К ультурная жизнь Европы 1915– 1920-х годов складывалась под влиянием самых разнообразных эстетических коллизий. Устав от беспредметности, изобразительное искусство вновь прибегло к фигуративу и все чаще вдохновлялось классическими формами. В качестве противоположного полюса возникали художественные течения, пропагандирующие отмену любых культурных смыслов и ценностей цивилизации. В то время как одни художники, переосмысляя идеалы Античности, вновь обращались к традиционной красоте человеческого тела, другие, напротив, апеллировали к безумию и абсурду, требуя радикального разрыва с самой природой станкового искусства. На пересечении этих двух тенденций и появилось течение Pittura metafi sica.
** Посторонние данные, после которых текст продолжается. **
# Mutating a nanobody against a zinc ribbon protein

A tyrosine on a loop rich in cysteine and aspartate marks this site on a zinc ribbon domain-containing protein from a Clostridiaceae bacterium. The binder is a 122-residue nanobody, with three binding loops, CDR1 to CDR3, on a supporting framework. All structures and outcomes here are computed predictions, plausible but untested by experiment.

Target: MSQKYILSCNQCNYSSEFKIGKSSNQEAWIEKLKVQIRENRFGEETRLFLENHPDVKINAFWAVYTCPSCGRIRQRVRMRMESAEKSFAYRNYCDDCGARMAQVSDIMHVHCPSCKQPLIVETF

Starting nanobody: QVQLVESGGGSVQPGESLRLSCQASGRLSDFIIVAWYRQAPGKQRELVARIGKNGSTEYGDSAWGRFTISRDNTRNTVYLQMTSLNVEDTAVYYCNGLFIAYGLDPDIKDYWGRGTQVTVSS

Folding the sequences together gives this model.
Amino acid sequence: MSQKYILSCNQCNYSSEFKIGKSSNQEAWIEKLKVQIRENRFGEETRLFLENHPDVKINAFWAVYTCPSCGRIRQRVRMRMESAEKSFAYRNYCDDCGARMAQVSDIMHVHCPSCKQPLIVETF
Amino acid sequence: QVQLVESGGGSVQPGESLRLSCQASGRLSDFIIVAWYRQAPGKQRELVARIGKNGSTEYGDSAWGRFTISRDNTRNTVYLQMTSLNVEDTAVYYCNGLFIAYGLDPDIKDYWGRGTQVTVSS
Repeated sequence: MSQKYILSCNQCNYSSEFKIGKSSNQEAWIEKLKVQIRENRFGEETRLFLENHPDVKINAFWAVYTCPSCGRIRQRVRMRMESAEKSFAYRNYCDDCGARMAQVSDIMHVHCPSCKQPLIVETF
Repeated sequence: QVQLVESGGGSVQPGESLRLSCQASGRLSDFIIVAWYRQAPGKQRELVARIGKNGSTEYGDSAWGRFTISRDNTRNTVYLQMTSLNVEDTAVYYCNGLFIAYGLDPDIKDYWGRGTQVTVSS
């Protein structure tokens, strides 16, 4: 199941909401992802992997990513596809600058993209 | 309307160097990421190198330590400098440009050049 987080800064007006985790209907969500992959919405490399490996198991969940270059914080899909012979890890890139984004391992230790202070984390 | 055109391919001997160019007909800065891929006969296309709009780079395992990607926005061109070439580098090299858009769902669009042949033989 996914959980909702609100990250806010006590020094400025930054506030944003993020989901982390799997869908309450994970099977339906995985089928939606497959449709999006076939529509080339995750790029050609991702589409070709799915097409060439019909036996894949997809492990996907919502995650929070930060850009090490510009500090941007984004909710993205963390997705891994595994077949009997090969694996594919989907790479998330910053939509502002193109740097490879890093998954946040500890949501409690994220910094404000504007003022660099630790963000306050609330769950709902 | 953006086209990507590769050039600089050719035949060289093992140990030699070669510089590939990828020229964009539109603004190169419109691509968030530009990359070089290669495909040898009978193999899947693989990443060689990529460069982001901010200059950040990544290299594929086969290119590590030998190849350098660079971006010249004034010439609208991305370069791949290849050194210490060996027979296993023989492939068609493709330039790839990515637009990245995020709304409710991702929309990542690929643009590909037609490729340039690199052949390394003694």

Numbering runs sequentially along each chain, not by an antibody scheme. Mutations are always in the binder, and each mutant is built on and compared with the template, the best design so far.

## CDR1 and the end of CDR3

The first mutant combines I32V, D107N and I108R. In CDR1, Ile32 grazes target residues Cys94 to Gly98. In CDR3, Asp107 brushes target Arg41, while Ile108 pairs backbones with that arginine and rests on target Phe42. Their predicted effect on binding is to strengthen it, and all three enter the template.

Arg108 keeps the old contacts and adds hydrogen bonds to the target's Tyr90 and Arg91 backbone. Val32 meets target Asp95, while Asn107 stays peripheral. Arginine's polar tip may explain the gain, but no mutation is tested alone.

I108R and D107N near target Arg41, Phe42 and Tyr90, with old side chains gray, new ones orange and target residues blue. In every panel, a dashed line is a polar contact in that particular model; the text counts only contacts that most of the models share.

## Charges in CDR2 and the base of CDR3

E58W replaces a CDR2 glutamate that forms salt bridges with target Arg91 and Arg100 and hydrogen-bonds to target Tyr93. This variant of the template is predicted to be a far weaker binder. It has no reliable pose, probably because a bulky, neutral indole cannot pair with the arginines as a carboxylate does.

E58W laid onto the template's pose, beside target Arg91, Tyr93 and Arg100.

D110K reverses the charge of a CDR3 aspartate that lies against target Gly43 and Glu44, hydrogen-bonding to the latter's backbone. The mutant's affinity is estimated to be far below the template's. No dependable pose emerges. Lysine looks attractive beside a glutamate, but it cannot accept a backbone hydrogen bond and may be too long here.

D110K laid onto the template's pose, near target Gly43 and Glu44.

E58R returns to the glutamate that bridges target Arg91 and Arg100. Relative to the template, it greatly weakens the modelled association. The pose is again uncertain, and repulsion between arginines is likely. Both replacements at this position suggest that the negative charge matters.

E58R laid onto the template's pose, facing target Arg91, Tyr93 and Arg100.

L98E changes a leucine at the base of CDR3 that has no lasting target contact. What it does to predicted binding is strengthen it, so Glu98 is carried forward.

В 1916 году итальянские художники и писатели объединились вокруг журнала Valori Plastici, в котором была опубликована серия теоретических работ живописца и поэта Джорджо де Кирико и его брата — писателя и композитора Альберто Савинио (Андреа де Кирико), посвященных новому искусству. Именно они сформулировали два основных принципа метафизической поэтики: «призрачность» и «ирония». К движению на какое-то время примкнули мастер натюрморта Джорджо Моранди, а также Карло Карра, Филиппо де Пизис, Марио Сирони и Феличе Казоратти.
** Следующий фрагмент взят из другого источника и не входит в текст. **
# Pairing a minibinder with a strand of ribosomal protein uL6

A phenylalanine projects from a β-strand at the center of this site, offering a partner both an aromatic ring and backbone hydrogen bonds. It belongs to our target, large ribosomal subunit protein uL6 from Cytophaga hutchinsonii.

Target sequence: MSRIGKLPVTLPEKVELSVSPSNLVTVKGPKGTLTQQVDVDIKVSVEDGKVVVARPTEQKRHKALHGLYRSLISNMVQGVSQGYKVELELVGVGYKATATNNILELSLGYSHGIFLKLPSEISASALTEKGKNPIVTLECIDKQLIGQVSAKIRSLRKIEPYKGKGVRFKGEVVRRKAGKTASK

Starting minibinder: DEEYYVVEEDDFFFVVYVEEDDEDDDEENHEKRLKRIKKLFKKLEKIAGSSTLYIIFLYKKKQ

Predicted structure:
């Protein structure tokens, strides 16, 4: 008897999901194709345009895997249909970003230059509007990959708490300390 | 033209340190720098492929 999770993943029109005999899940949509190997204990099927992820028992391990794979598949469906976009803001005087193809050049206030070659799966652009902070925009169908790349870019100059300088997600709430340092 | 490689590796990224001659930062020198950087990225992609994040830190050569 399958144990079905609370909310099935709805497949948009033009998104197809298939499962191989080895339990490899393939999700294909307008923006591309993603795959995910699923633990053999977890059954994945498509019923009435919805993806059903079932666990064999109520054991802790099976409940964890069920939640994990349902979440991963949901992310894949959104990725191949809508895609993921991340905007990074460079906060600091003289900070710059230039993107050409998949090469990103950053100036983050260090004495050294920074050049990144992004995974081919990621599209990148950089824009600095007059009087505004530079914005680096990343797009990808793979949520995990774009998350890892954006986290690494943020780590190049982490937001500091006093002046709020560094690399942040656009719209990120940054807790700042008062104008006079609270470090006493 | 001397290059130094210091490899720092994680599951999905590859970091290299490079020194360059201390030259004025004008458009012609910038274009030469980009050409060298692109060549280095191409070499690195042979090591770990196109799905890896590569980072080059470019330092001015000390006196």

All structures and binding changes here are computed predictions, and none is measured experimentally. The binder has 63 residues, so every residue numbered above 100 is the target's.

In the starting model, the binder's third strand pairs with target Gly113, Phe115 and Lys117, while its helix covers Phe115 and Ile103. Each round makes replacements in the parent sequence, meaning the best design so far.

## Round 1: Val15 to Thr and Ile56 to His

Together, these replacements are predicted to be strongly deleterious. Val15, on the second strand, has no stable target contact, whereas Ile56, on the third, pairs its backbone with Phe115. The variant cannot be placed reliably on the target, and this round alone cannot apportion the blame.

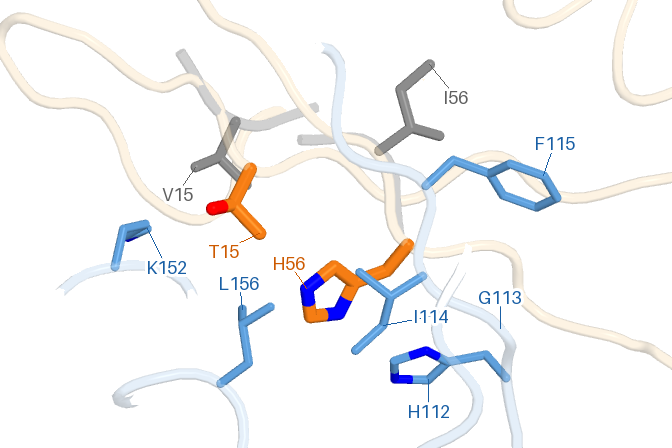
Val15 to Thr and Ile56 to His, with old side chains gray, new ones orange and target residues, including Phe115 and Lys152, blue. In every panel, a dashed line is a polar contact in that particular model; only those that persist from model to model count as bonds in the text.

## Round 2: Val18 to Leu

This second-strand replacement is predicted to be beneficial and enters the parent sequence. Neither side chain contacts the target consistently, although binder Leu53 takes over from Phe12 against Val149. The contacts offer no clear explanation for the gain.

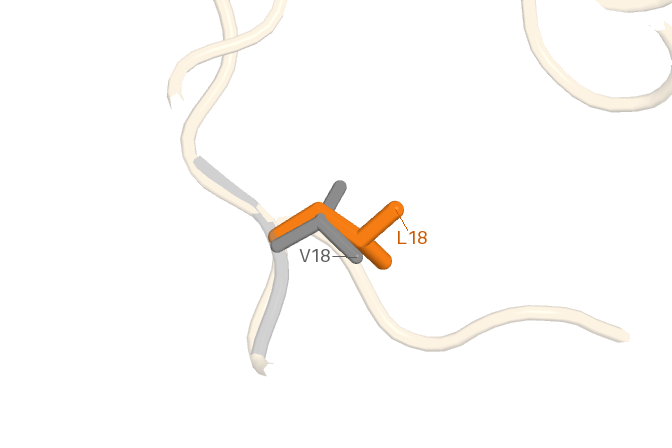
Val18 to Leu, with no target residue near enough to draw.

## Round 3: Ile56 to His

Откровенная философичность искусства метафизиков имела в своей основе серьезную идейно-теоретическую базу: учение Артура Шопенгауэра об интуитивном знании, «теория энигмы» Фридриха Ницше, а также положения Отто Вейнингера о геометрической метафизике инспирировали собственные идеи художников. Последние не просто находились под влиянием философии, но полагали, что их собственные картины могут служить источником неких философских посланий.
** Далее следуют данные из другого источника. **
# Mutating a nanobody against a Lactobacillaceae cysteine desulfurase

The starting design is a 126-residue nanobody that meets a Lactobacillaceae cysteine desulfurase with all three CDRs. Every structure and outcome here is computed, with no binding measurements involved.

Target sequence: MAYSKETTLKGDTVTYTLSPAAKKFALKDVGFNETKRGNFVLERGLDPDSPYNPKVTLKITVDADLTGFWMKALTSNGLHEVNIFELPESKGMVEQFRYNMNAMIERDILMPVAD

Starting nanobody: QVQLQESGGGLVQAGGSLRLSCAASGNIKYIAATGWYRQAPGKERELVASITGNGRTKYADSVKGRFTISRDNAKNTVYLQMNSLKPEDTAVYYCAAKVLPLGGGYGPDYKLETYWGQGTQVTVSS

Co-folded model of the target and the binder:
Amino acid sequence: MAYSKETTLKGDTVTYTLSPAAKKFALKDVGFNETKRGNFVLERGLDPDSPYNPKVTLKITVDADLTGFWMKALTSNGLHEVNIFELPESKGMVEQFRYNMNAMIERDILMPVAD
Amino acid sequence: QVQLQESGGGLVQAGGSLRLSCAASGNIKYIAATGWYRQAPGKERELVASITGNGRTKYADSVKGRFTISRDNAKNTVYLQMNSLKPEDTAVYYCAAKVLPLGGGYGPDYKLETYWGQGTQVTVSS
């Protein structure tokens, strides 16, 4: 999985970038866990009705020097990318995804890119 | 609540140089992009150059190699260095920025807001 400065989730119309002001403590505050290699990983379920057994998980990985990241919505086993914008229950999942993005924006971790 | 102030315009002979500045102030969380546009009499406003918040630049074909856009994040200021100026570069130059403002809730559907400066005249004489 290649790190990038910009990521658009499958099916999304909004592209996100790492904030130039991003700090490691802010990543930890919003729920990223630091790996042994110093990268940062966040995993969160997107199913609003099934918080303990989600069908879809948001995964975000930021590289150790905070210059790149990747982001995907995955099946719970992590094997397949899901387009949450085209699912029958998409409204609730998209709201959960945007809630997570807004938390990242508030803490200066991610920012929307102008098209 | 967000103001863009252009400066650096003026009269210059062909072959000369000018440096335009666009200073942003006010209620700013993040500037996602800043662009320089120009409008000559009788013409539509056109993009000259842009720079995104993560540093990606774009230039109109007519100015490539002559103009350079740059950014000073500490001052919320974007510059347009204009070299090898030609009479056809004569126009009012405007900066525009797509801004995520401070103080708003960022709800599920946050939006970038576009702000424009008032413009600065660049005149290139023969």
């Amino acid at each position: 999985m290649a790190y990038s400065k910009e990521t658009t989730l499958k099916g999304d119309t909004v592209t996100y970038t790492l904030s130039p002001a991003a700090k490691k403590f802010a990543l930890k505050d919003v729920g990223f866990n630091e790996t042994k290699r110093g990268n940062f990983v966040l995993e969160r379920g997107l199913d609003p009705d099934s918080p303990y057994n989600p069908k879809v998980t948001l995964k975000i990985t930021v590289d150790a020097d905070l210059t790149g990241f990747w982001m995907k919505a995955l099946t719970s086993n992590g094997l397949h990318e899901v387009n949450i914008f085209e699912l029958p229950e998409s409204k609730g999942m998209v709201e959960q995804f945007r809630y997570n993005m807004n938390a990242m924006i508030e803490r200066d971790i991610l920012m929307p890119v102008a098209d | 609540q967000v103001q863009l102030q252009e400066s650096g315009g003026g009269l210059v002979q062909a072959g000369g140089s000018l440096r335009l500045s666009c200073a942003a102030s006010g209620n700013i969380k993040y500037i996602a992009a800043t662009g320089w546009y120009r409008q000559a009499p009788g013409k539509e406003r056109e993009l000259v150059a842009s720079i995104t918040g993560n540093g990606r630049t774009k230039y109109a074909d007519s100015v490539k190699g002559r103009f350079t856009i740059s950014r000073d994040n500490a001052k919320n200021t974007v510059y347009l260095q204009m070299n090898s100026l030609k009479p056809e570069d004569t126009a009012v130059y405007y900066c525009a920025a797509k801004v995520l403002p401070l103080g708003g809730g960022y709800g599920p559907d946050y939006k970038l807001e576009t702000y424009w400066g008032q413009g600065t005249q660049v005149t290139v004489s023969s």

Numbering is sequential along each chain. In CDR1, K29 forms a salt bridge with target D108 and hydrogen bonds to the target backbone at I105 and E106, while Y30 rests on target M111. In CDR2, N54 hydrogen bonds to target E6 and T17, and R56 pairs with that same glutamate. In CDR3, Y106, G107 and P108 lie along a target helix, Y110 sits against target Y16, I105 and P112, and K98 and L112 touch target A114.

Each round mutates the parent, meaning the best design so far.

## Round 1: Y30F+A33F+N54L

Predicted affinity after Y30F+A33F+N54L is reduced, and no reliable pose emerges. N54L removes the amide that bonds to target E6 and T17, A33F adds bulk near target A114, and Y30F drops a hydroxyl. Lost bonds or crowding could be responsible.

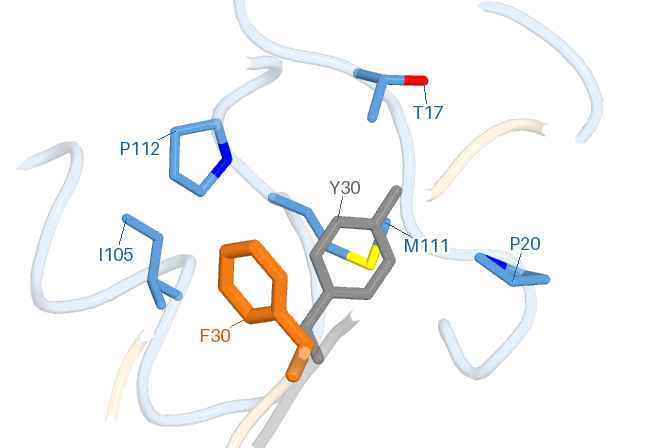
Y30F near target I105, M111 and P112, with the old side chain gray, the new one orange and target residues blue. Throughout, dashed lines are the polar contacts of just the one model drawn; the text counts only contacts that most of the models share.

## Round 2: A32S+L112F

Основным методом метафизизма, призванного выразить то, что лежит за пределами чувственного проявления эмпирической реальности, стал контраст между реалистически точно изображенными предметами и странной атмосферой, в которую они помещены. Художники стремились найти метафизическую грань между миром живого и неживого, поэтому на их полотнах живое напоминало неодушевленное, а неодушевленные предметы, напротив, как будто жили своей тайной жизнью.